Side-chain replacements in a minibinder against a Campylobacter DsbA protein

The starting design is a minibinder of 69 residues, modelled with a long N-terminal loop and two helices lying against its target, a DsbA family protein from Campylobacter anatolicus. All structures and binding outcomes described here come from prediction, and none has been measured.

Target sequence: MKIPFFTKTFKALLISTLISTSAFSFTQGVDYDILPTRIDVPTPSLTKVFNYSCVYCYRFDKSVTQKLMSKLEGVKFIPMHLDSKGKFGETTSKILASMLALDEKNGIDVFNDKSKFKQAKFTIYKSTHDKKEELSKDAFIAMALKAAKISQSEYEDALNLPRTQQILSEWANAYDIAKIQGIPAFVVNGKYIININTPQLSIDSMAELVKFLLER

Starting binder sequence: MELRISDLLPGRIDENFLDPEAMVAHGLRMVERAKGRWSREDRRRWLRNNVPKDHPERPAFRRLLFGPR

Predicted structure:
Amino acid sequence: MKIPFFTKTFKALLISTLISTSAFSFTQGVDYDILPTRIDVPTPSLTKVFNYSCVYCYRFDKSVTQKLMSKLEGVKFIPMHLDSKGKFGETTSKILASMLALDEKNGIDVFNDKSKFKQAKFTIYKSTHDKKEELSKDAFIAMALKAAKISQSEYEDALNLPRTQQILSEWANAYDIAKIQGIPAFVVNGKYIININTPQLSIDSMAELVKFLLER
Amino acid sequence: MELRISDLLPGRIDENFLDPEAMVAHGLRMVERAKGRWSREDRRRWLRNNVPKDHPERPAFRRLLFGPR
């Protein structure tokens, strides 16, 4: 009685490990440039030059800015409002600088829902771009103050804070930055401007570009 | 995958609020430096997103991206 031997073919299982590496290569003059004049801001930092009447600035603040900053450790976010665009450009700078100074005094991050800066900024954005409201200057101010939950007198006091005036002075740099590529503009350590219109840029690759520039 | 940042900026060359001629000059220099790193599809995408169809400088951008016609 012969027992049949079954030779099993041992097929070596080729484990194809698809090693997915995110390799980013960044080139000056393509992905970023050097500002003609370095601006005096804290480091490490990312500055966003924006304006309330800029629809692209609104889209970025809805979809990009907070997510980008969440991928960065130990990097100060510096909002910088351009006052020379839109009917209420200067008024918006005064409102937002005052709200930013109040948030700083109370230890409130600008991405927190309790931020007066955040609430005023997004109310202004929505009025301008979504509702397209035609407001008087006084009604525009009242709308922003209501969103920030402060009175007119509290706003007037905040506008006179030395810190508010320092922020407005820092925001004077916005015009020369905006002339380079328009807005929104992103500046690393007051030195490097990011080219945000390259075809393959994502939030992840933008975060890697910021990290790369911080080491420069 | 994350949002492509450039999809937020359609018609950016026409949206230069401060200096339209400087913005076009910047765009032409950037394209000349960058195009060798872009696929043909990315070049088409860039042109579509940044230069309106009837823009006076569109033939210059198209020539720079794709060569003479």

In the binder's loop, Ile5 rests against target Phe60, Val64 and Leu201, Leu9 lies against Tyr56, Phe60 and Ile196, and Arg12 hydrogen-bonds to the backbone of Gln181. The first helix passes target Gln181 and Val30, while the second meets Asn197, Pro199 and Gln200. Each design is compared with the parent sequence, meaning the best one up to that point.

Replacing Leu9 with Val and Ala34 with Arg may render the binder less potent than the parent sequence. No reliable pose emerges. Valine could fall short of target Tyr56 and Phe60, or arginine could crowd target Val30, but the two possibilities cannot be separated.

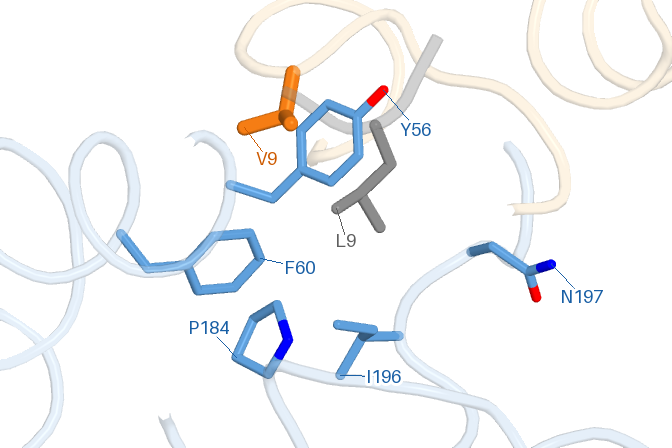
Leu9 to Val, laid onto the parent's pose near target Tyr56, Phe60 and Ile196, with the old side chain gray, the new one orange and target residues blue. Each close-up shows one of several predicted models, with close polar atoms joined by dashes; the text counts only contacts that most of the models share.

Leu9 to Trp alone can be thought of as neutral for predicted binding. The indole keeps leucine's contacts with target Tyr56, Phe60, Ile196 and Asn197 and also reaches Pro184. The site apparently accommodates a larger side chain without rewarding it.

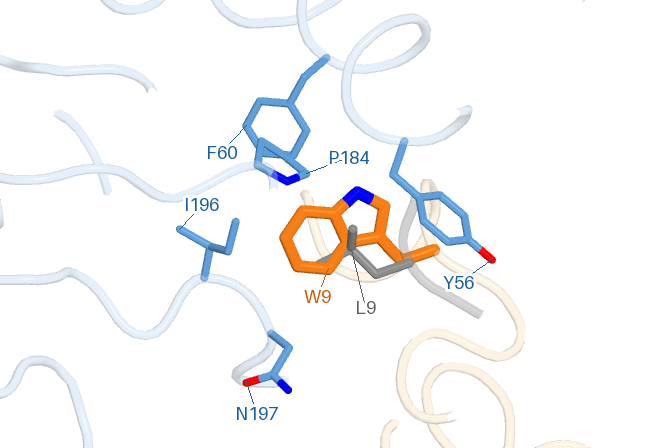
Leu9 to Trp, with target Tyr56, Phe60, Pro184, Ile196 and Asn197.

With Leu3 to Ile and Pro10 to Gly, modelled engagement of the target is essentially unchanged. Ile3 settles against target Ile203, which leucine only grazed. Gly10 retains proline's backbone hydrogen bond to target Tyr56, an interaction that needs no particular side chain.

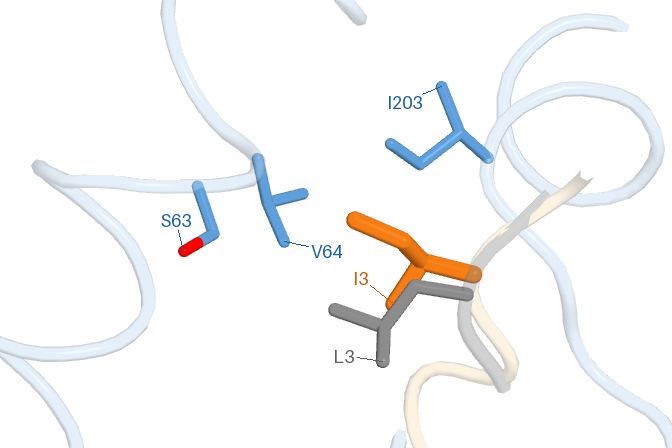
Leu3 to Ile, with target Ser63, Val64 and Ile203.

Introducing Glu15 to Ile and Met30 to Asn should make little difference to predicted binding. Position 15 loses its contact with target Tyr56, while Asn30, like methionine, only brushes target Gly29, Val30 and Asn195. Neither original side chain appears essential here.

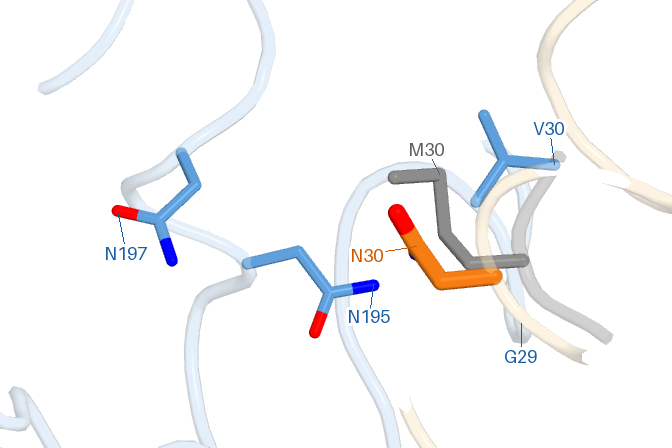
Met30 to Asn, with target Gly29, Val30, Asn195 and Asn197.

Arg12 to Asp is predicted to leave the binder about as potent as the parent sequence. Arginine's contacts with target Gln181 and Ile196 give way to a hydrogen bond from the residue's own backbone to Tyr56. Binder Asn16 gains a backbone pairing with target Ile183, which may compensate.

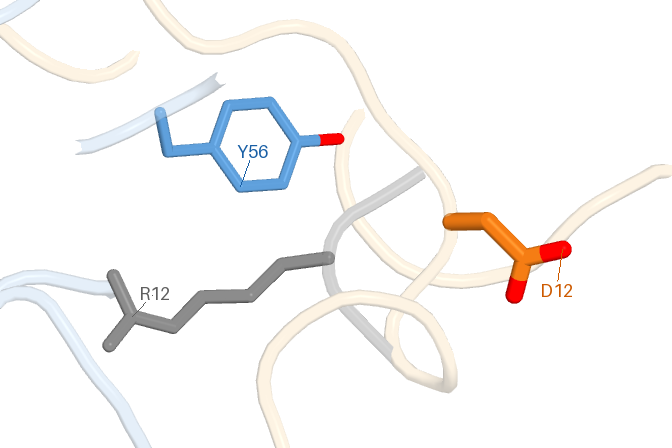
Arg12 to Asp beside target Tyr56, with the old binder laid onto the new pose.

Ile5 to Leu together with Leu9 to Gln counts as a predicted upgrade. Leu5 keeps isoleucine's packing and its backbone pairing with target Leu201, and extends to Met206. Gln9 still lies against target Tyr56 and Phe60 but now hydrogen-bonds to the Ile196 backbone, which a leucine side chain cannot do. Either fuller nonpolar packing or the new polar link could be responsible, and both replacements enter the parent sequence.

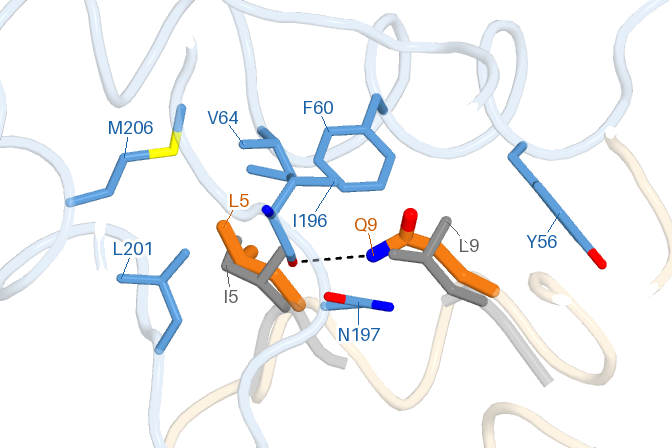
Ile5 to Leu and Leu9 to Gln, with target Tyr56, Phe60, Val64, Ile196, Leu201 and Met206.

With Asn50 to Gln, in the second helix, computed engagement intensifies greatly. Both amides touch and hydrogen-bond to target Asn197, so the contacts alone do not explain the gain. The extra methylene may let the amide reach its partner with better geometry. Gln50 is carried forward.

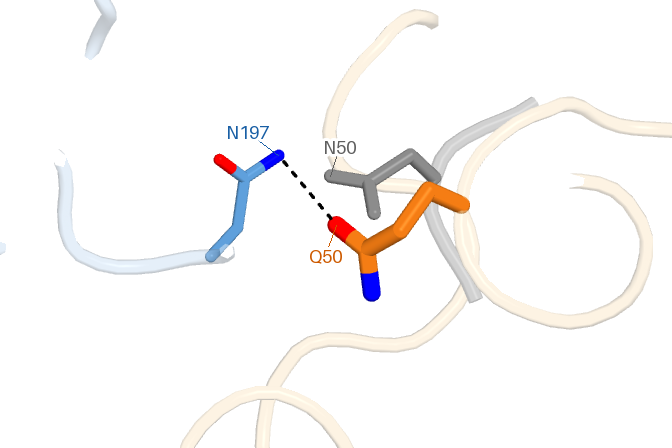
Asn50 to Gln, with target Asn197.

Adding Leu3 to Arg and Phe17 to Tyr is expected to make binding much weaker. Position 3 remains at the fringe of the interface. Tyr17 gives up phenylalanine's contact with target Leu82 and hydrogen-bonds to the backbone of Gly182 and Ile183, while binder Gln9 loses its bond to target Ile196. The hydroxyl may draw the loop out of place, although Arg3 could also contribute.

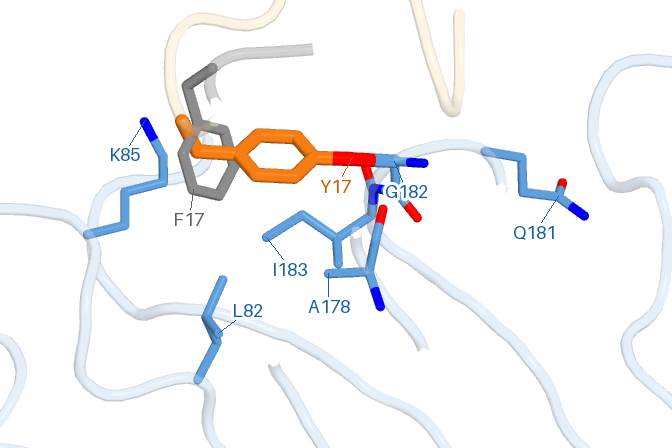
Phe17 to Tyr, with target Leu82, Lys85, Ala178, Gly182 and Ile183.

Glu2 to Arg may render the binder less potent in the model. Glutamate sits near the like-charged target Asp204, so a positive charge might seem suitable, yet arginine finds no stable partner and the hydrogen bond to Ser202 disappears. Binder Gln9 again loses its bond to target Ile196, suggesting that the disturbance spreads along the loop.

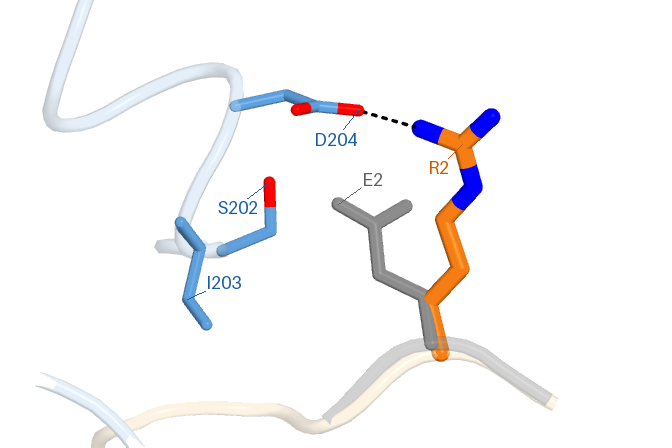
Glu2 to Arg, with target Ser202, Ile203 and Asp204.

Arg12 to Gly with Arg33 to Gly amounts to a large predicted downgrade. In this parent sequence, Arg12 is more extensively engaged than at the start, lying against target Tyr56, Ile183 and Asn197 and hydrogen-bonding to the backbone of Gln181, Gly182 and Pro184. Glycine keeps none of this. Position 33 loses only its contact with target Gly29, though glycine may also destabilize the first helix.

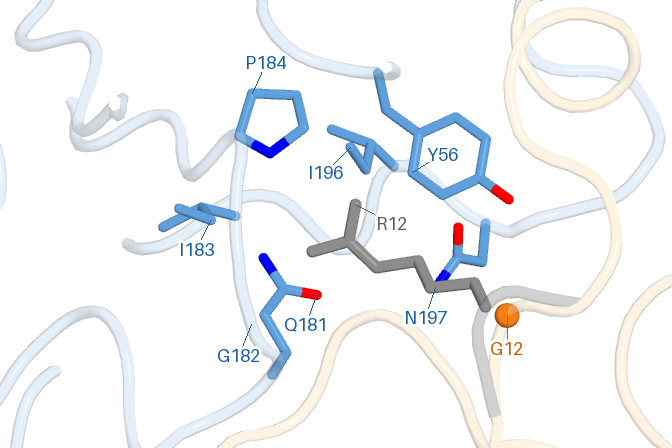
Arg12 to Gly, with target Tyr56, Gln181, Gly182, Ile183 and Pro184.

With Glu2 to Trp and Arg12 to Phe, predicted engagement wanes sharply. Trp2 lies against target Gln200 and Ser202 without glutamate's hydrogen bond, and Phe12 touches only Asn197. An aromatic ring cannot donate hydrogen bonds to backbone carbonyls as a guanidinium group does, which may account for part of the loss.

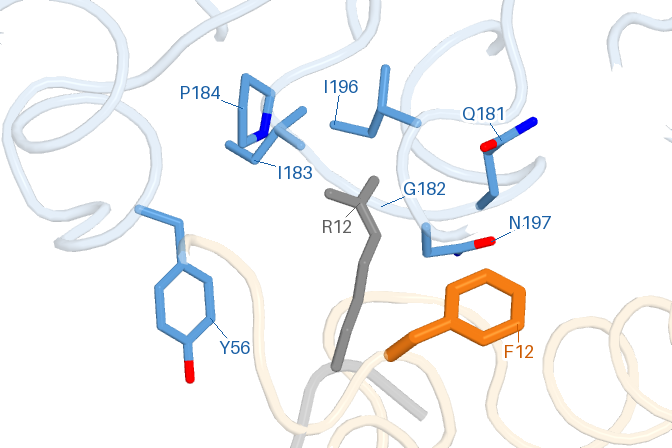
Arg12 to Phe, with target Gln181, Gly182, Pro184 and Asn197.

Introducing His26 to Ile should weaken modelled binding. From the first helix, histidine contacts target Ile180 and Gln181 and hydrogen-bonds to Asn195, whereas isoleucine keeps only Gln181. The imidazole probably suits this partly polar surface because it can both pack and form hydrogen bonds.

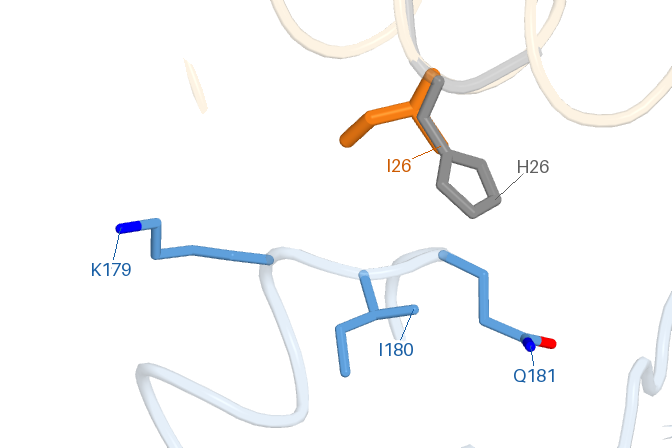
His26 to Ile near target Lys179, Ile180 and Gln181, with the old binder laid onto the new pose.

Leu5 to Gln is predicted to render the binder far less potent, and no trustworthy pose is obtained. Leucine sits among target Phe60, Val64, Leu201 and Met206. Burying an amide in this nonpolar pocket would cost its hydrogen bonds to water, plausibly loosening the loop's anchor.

- [YOUR GOAL]: Quote the lines above exactly, starting with the one that has "Arg12 to Asp beside" and ending with the one that has "Asn50 to Gln, with target Asn197."; drop the pictures and include nothing else.

- [EXERCISE OUTPUT]:
Arg12 to Asp beside target Tyr56, with the old binder laid onto the new pose.

Ile5 to Leu together with Leu9 to Gln counts as a predicted upgrade. Leu5 keeps isoleucine's packing and its backbone pairing with target Leu201, and extends to Met206. Gln9 still lies against target Tyr56 and Phe60 but now hydrogen-bonds to the Ile196 backbone, which a leucine side chain cannot do. Either fuller nonpolar packing or the new polar link could be responsible, and both replacements enter the parent sequence.

Ile5 to Leu and Leu9 to Gln, with target Tyr56, Phe60, Val64, Ile196, Leu201 and Met206.

With Asn50 to Gln, in the second helix, computed engagement intensifies greatly. Both amides touch and hydrogen-bond to target Asn197, so the contacts alone do not explain the gain. The extra methylene may let the amide reach its partner with better geometry. Gln50 is carried forward.

Asn50 to Gln, with target Asn197.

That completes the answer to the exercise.